Bismarckburg was a colonial station in the German colony of Togo.
It was named after the founder of the German empire, Otto von Bismarck.

==History==

The station was founded in June 1888 by the explorer Ludwig Wolf.
It was one of the first permanently inhabited European stations in the interior of West Africa and was located on the 750 meter high Adadoberg.
In the years 1889–90 the station was headed by Erich Kling and was the starting point for several expeditions to explore the hinterland and to expand German influence in the area.
Kling and his successor Richard Büttner had a palisade fence built for fortification.
At that time, the station consisted of nine adobe buildings arranged in a rectangle.
The built-up area was 47 by 56 m.
The station was manned by two Germans - the station manager and a mechanic.
Outside the palisades were agricultural areas on which cultivation trials with European crops and tropical crops were carried out.
Around 1900 a cola and coffee plantation was still in operation.

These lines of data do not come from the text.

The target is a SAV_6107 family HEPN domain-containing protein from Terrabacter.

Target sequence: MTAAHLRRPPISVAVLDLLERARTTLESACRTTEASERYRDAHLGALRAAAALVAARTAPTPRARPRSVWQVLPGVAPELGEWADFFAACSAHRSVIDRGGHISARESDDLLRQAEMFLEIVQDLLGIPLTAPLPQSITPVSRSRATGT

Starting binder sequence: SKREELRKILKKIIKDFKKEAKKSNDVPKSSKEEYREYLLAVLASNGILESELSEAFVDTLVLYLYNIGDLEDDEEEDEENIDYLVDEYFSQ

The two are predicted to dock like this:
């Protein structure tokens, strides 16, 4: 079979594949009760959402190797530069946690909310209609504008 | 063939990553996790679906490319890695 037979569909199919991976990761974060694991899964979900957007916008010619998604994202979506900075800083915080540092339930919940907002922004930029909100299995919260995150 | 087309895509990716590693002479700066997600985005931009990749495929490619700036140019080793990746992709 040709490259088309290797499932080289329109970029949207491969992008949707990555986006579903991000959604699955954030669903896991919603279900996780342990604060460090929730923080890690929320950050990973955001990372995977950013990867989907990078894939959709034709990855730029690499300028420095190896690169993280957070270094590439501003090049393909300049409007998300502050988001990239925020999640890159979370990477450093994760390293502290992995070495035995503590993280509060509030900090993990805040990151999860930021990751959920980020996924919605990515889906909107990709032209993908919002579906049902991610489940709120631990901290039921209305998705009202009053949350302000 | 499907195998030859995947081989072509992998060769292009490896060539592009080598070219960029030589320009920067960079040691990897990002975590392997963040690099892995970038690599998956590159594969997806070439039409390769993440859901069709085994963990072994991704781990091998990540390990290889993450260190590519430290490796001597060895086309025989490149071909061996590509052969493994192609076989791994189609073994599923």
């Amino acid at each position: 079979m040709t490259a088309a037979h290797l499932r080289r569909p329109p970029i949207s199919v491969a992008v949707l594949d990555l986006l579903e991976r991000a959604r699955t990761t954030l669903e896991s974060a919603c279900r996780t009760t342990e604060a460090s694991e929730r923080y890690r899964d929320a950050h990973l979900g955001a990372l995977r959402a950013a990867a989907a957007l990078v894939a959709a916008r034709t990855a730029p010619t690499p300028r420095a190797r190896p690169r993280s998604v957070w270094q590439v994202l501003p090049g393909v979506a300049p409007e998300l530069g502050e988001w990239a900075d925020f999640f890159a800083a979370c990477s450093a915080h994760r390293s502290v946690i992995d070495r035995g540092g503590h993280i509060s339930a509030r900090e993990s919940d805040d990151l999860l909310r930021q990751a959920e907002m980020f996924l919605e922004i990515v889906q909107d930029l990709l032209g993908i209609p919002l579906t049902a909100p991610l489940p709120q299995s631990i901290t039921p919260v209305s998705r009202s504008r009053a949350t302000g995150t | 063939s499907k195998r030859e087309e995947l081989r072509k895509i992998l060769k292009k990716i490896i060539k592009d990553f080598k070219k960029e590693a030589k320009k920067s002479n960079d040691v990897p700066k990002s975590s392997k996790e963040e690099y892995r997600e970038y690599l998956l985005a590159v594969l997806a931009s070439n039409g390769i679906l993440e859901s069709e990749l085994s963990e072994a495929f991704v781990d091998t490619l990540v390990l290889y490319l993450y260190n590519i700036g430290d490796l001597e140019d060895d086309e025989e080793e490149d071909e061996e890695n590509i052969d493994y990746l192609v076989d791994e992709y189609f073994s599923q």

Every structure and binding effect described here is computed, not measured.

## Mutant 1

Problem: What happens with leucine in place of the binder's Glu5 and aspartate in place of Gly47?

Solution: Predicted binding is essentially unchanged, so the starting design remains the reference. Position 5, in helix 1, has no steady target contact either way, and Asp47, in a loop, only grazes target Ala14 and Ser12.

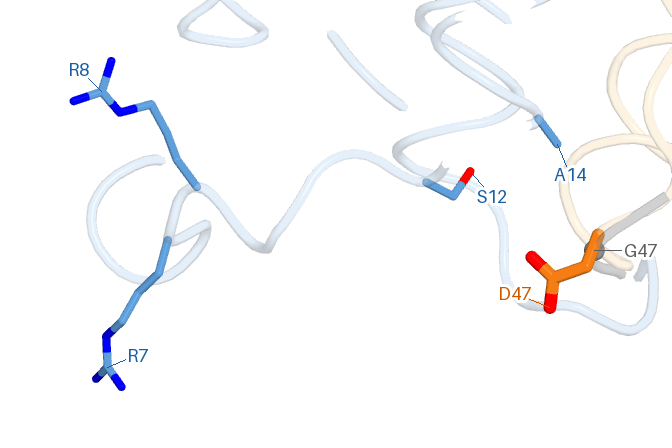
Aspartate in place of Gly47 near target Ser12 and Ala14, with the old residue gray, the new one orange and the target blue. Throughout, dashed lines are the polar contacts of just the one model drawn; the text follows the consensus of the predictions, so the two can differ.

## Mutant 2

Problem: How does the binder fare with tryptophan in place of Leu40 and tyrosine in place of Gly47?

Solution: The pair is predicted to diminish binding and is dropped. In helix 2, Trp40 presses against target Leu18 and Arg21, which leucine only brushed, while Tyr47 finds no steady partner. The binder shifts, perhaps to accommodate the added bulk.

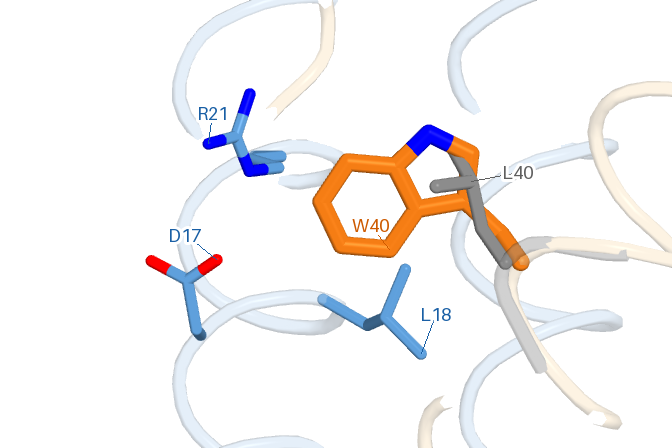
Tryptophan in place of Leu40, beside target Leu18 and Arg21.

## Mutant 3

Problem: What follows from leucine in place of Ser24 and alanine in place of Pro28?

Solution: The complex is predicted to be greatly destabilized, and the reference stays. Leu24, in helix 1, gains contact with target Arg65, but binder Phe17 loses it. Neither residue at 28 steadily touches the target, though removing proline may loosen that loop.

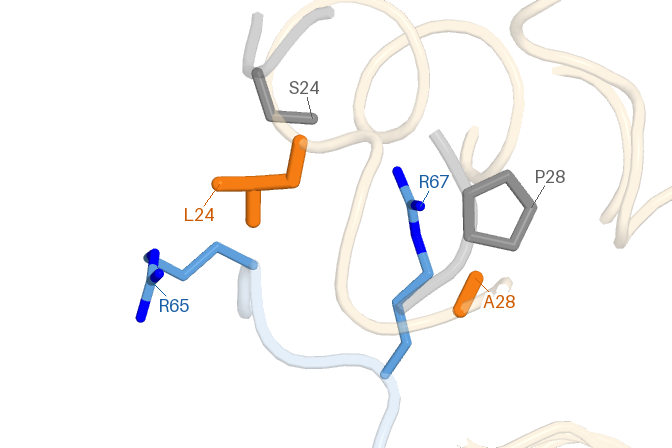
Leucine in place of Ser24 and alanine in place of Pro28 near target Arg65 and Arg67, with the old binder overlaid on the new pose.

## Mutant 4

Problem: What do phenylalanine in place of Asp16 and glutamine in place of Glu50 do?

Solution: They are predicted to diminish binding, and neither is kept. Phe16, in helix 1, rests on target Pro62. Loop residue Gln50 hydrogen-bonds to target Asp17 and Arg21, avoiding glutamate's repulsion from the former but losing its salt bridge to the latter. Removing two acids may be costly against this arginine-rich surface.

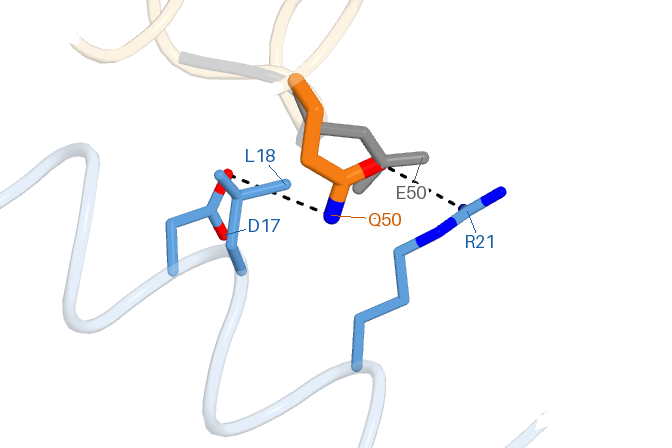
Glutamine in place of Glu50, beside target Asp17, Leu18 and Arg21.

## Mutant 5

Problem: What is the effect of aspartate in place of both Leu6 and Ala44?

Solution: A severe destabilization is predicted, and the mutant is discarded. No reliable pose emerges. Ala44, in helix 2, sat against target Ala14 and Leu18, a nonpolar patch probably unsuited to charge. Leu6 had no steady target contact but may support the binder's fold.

The Imperial Commissariat under Jesko von Puttkamer was skeptical of the station due to its remoteness and economic inefficiency.
Instead of directing trade to the coast of German Togo, it strengthened the existing connections to the British Gold Coast.
As early as 30 June 1894, the status as a European station was revoked.
Between 1888 and 1897, a weather station of the Deutsche Seewarte was active in Bismarckburg.
The colonial station was still under the control of a German district manager in Kete Krachi as a secondary station until 1914.
It remained economically important as African traders came to the area to buy rubber.